TASK INSTRUCTIONS: Would you reproduce exactly the lines below from the one holding "# Mutating a" through the one holding "16, 4: 209960379901399962924010796990", inclusive, and no others?

INFORMATION PROVIDED:
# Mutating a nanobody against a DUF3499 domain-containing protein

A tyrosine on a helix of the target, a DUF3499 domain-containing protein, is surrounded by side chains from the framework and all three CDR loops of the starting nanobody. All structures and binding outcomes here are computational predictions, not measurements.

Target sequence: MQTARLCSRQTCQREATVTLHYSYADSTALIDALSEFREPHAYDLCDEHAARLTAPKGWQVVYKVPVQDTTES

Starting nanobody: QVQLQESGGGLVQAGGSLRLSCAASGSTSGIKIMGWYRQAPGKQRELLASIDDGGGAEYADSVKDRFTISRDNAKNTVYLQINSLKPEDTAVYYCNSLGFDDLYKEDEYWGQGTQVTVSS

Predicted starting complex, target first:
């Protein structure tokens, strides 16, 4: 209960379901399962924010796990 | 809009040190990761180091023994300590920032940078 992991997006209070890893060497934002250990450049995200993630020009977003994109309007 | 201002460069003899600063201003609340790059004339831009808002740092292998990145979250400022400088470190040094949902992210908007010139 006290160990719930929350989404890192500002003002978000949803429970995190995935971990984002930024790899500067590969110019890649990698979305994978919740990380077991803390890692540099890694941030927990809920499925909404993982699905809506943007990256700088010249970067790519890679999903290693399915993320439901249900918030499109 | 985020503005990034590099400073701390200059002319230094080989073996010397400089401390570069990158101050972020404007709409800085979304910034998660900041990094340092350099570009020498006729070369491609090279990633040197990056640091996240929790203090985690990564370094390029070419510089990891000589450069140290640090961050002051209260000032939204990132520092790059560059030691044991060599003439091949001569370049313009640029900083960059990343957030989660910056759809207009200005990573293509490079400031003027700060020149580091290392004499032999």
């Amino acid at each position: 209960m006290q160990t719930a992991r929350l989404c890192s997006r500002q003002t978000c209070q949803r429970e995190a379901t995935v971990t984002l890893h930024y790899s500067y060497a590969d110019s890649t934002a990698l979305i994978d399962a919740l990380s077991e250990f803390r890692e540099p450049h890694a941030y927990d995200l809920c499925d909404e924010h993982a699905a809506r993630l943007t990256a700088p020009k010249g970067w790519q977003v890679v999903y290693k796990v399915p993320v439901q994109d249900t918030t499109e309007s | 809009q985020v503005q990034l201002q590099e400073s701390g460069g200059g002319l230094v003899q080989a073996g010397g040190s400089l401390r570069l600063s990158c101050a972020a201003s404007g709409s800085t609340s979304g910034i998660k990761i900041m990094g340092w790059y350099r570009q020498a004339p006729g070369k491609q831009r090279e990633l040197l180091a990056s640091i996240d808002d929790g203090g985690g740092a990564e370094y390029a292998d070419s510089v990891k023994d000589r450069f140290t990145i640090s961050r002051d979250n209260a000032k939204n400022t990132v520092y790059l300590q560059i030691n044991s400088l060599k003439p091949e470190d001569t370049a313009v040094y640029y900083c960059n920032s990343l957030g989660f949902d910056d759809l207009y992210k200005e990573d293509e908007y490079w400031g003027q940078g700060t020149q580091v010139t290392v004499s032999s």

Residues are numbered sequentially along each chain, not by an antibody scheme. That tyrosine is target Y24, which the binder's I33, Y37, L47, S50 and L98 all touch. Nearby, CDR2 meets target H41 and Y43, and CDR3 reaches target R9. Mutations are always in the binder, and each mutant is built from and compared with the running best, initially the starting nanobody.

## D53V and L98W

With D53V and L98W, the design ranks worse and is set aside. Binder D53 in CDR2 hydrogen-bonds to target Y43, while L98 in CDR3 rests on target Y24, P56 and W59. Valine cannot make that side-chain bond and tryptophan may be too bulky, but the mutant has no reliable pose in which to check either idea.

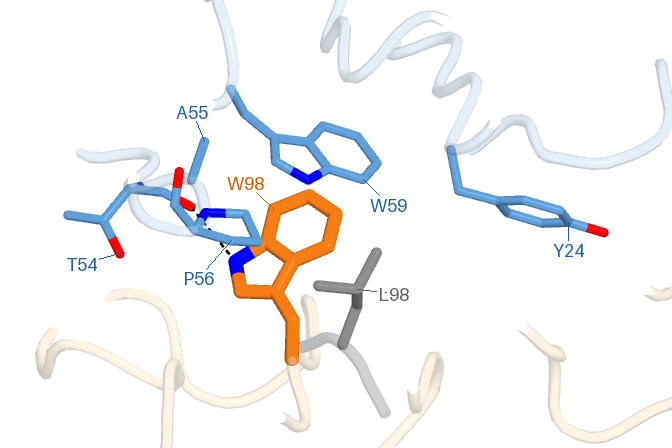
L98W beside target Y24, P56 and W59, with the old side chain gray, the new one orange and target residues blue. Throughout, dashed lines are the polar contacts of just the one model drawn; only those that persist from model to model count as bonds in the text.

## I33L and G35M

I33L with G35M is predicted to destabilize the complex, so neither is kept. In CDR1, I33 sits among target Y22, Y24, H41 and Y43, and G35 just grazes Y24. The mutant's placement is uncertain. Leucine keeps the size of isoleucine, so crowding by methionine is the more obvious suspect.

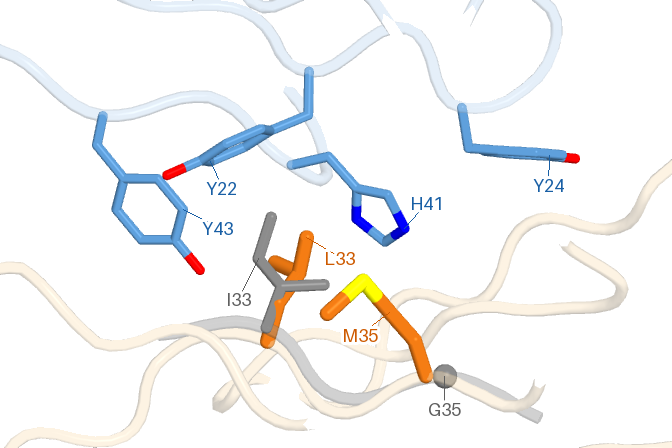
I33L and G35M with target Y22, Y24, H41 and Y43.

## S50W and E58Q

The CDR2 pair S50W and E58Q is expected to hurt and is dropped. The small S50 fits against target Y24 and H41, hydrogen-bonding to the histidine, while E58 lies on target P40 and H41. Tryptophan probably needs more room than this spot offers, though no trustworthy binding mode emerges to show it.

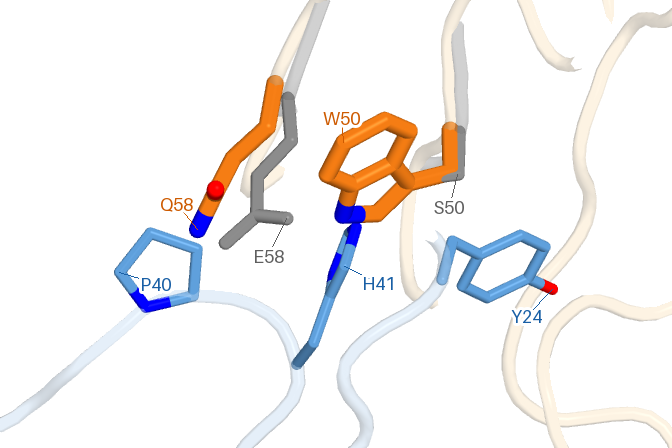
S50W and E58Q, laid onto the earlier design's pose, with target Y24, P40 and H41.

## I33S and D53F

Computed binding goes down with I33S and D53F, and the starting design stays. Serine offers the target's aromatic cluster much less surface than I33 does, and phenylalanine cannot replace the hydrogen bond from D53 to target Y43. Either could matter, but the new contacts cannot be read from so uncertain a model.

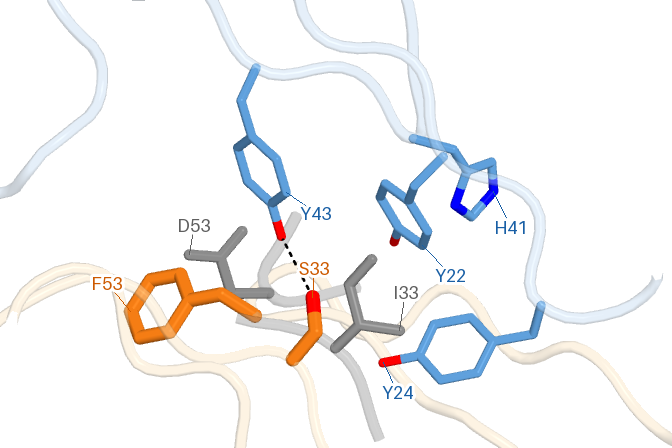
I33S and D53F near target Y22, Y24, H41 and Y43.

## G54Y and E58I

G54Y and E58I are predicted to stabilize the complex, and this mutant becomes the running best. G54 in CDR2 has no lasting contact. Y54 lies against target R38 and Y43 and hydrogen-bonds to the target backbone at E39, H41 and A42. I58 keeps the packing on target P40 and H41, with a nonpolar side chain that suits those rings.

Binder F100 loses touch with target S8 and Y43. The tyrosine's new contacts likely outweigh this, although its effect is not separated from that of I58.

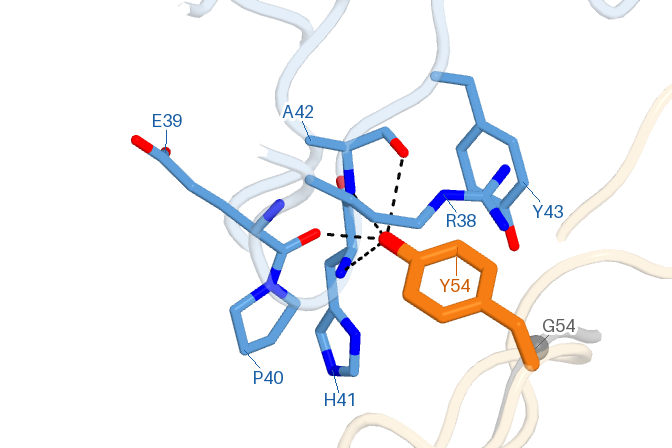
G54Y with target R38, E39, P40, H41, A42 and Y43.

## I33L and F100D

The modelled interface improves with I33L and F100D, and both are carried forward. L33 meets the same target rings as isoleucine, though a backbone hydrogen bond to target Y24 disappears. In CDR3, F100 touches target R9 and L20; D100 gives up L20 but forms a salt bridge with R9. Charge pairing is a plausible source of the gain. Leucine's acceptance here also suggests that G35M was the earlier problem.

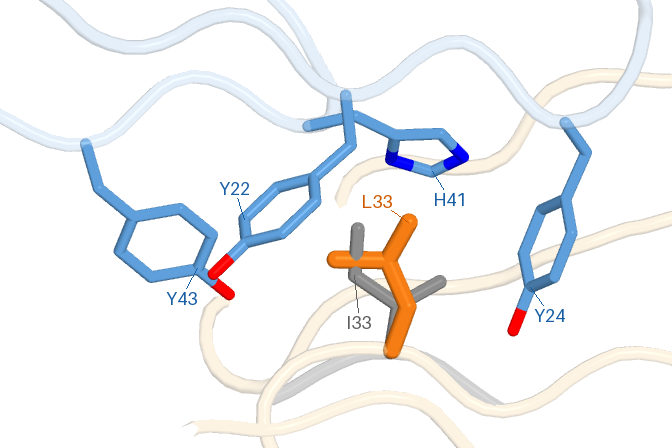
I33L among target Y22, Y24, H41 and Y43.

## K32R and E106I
* * *
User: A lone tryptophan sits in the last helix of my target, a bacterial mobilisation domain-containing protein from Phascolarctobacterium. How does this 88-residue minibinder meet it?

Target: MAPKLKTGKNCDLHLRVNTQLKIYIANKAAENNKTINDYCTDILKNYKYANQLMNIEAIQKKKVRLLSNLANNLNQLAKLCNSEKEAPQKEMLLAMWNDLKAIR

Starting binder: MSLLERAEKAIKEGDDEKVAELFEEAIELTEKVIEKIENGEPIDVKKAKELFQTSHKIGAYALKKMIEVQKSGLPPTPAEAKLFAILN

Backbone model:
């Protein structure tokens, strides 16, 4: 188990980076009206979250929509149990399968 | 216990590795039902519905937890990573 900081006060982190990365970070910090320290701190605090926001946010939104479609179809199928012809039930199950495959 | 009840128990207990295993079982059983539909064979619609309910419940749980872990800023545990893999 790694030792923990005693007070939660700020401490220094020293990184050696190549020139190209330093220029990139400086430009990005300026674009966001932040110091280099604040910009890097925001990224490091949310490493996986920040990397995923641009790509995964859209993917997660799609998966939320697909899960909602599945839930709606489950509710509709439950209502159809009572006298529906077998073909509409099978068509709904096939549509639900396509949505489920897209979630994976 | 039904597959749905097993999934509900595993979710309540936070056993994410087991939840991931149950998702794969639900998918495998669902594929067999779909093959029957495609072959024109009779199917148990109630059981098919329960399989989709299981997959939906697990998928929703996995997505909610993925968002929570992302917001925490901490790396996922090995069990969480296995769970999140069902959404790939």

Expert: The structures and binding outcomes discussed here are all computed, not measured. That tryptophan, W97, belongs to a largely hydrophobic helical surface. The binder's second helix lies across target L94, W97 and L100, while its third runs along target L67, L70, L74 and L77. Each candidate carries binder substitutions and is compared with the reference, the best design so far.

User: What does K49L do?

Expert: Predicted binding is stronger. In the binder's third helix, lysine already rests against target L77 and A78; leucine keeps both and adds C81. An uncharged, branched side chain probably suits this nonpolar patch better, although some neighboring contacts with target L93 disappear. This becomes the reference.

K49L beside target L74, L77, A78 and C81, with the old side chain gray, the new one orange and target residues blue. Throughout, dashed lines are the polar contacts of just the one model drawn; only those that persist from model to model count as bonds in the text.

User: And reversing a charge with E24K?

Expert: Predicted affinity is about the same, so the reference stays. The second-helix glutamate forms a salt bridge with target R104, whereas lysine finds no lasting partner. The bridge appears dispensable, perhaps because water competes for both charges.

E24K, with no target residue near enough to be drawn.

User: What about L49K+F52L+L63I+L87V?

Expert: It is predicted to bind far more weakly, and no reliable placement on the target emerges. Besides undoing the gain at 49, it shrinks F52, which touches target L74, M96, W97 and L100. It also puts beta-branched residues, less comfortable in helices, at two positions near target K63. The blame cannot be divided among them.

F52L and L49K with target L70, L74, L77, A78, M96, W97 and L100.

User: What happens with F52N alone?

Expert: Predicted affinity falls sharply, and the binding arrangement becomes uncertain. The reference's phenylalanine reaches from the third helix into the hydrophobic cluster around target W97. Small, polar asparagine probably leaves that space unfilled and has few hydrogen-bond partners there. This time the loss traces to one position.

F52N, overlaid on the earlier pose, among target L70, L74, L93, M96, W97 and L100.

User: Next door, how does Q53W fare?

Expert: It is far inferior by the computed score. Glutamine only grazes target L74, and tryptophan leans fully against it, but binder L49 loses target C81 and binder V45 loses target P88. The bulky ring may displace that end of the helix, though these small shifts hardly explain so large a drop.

YOUR RESPONSE:
# Mutating a nanobody against a DUF3499 domain-containing protein

A tyrosine on a helix of the target, a DUF3499 domain-containing protein, is surrounded by side chains from the framework and all three CDR loops of the starting nanobody. All structures and binding outcomes here are computational predictions, not measurements.

Target sequence: MQTARLCSRQTCQREATVTLHYSYADSTALIDALSEFREPHAYDLCDEHAARLTAPKGWQVVYKVPVQDTTES

Starting nanobody: QVQLQESGGGLVQAGGSLRLSCAASGSTSGIKIMGWYRQAPGKQRELLASIDDGGGAEYADSVKDRFTISRDNAKNTVYLQINSLKPEDTAVYYCNSLGFDDLYKEDEYWGQGTQVTVSS

Predicted starting complex, target first:
């Protein structure tokens, strides 16, 4: 209960379901399962924010796990 | 809009040190990761180091023994300590920032940078 992991997006209070890893060497934002250990450049995200993630020009977003994109309007 | 201002460069003899600063201003609340790059004339831009808002740092292998990145979250400022400088470190040094949902992210908007010139 006290160990719930929350989404890192500002003002978000949803429970995190995935971990984002930024790899500067590969110019890649990698979305994978919740990380077991803390890692540099890694941030927990809920499925909404993982699905809506943007990256700088010249970067790519890679999903290693399915993320439901249900918030499109 | 985020503005990034590099400073701390200059002319230094080989073996010397400089401390570069990158101050972020404007709409800085979304910034998660900041990094340092350099570009020498006729070369491609090279990633040197990056640091996240929790203090985690990564370094390029070419510089990891000589450069140290640090961050002051209260000032939204990132520092790059560059030691044991060599003439091949001569370049313009640029900083960059990343957030989660910056759809207009200005990573293509490079400031003027700060020149580091290392004499032999």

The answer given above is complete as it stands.